С таким песнопением он добирается до пролива – водный коридор огражден непонятной местностью, вроде двух полуостровков, заросших всякой дрянью. Швартоваться нужно цивилизовано. И Савельев входит в пролив, направляя свой корабль мечты к ближайшему понтонному сегменту пристани.
Лодка с глухим стуком ударяется о понтон, и волной ее левый борт прибивает к пристани. Савельев бросает на дно лодки весло, и смотрит на свои ладони, держа их перед собой.
Hатер, красные... Горячо, печет.
– До свадьбы заживет, – не высказывая ни малейшего сочувствия, бросает медведь Леонид.

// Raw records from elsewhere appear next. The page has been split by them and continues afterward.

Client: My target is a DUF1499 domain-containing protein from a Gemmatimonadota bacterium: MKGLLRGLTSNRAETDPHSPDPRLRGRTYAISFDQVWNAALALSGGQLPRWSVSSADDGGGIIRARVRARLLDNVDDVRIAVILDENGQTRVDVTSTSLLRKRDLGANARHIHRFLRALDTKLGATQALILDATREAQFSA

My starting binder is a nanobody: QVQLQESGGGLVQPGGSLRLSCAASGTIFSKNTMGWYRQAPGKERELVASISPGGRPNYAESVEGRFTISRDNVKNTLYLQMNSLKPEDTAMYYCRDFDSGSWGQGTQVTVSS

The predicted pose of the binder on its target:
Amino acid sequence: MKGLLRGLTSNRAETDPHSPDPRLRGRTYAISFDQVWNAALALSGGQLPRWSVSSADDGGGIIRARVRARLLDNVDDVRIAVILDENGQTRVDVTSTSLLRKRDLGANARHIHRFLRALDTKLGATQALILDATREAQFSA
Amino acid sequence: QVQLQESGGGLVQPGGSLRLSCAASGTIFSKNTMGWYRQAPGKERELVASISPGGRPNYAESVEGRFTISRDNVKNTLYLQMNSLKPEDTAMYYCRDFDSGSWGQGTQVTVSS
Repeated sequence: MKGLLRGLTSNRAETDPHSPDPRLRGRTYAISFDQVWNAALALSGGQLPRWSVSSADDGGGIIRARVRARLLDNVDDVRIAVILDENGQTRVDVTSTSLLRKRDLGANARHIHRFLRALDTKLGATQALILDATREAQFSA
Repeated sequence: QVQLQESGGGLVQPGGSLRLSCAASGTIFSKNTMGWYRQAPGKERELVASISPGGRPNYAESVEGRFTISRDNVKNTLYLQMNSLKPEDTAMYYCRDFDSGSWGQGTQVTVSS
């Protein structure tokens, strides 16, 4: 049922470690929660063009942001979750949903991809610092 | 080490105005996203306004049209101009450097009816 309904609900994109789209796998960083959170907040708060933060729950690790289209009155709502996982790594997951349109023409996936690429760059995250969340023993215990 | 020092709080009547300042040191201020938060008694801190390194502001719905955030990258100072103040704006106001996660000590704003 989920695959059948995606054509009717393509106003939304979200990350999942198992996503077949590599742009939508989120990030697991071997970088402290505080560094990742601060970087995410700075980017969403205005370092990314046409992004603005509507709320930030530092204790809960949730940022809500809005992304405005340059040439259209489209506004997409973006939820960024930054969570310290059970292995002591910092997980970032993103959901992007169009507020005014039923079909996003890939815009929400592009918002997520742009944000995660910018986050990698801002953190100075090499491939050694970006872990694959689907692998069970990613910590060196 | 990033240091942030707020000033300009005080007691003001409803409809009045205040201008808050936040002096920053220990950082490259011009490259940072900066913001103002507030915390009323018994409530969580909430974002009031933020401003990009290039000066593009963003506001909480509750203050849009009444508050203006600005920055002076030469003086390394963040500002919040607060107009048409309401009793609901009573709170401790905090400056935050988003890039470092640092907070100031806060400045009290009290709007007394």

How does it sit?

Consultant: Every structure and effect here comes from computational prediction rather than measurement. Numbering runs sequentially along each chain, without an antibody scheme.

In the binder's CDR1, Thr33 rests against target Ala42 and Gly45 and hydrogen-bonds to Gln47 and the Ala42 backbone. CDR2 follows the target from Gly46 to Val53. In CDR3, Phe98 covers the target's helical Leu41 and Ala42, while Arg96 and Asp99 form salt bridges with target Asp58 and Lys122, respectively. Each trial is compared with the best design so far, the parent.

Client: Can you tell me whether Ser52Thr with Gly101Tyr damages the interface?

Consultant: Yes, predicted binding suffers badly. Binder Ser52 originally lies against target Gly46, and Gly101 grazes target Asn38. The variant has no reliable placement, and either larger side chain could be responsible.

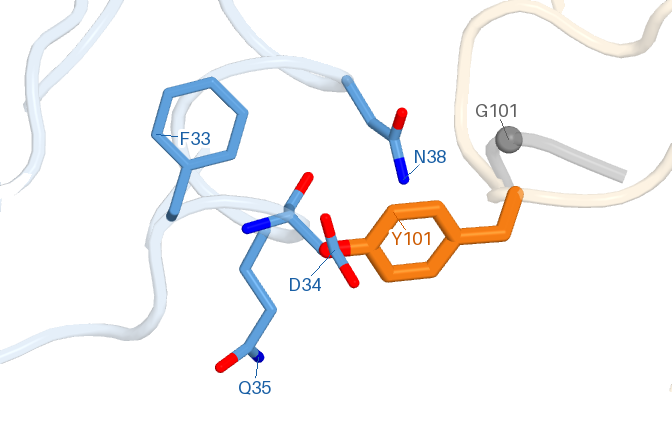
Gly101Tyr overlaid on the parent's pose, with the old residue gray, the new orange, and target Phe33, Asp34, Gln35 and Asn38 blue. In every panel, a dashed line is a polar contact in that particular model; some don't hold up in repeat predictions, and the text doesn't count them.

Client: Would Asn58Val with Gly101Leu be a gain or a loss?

– Иди к черту, – посылает риэлтор. Прохладный ветерок обдувает его вспотевшее лицо. Дмитрий достает из кармана платок, и отирает им лоб. С высокого голубого неба вниз смотрит солнце. Облака, ватные овечки, медленно плывут наверху, выше птиц.
Дмитрий выбирается из лодки. Она предательски клюет носом вниз, когда нога отталкивается, чтобы перенестись на понтон.
Hо Дмитрий успевает, и вот уже стоит на дощатом настиле, платформе, а лодка начинает свой дрейф дальше, вниз по течению Днепра. Савельев осматривается.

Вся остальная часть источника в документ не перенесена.